Il poeta e la bella popolana!
Mi aggiravo stanco e disorientato tra questi vicoli chiassosi e pieni di luce. Il completo buono da poeta moderno della domenica non mi permetteva di passare inosservato, seguito dallo sguardo meravigliato di questa gente così trasandata.
Gente strana mi ripetevo. Non facevano altro che urlare, anche semplicemente per salutare un amico a pochi passi da loro.
E tutto quello che si poteva vendere te lo sbattevano in faccia. Il pesce fresco fresco, la “robba buona” . E a questo tono di voce sproporzionato accompagnavano sempre occhiolini e spintoni.
Il mese prima di venire a Napoli la mia “malattia” stava prendendo il sopravvento. Avevo smesso di uscire, vedere persone e soprattutto avevo smesso di scrivere.
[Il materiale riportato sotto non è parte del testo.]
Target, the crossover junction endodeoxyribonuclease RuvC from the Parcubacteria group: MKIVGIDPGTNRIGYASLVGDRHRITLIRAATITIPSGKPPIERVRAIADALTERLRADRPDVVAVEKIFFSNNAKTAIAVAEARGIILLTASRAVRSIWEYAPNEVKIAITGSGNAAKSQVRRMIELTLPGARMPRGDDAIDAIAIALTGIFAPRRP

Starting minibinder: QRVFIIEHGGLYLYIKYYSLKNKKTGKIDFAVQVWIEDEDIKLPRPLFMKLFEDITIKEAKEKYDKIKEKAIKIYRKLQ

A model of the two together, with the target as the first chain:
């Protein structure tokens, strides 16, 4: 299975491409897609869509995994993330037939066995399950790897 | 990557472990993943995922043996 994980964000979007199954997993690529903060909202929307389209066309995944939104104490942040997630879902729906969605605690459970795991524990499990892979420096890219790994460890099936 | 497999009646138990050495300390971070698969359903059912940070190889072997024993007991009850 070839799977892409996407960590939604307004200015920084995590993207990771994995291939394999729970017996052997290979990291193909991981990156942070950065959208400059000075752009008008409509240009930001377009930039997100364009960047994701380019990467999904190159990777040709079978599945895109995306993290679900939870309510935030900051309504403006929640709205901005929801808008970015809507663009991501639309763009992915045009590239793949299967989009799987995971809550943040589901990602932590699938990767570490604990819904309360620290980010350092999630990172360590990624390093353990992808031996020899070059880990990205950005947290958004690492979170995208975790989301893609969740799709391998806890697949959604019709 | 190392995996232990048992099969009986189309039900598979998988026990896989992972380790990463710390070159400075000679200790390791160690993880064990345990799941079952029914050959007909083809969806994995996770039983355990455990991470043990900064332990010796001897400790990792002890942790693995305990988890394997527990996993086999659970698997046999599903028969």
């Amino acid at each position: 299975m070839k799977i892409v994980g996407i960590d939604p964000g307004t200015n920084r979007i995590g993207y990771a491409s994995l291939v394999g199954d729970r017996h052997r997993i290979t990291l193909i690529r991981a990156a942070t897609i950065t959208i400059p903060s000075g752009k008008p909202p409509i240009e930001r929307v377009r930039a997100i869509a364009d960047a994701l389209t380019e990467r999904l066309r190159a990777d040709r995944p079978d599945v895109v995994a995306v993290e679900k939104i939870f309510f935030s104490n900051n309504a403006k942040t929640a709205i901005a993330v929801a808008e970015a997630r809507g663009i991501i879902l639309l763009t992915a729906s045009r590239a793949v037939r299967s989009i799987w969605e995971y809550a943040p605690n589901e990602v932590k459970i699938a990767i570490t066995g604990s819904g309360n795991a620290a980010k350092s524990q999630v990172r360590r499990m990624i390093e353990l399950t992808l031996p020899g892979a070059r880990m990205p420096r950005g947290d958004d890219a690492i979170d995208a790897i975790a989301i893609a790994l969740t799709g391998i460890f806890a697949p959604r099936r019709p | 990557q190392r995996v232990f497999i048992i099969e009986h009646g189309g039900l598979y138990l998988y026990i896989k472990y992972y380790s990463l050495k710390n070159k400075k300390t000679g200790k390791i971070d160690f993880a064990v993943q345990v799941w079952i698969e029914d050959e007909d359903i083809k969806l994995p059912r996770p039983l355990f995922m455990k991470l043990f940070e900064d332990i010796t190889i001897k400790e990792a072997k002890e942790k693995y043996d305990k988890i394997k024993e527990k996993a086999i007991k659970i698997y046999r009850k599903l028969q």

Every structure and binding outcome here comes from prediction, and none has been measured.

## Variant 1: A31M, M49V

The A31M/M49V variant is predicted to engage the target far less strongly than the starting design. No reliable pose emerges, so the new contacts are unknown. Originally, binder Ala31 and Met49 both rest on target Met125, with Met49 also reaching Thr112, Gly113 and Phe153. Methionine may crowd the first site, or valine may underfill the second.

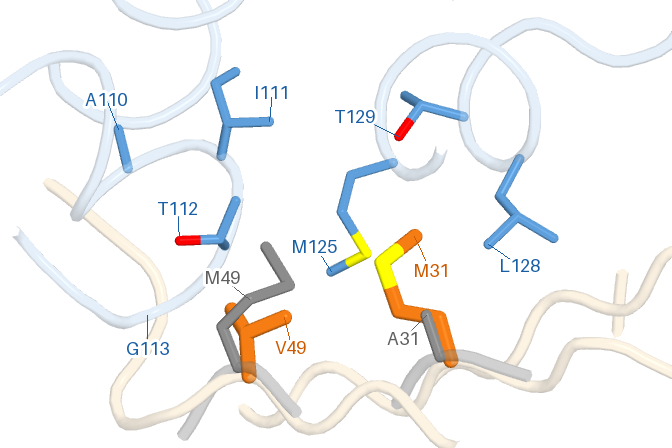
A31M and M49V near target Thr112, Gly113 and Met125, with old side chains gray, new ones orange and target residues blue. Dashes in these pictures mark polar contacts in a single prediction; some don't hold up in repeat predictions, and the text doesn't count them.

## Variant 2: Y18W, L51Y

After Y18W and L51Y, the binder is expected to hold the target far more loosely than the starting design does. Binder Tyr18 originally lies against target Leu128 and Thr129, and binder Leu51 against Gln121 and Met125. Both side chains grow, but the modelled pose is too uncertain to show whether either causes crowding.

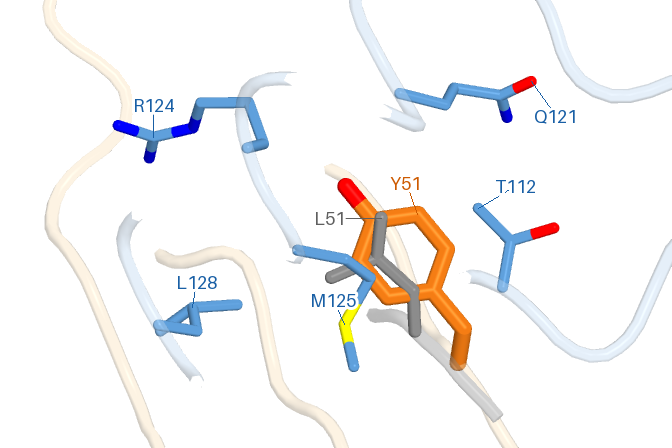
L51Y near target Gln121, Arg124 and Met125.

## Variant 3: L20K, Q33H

Mi dava sollievo il buio della mia camera e dei miei pensieri.
Ero pronto con la mia dose di medicinali e i miei amici di carta a rifugiarmi su in montagna e affidare le sorti del mio malessere all’aria buona.
Non so perchè, ma il consiglio di un solo amico, un amico vero.. mi fece dimenticare in un momento la saggia raccomandazione del mio dottore.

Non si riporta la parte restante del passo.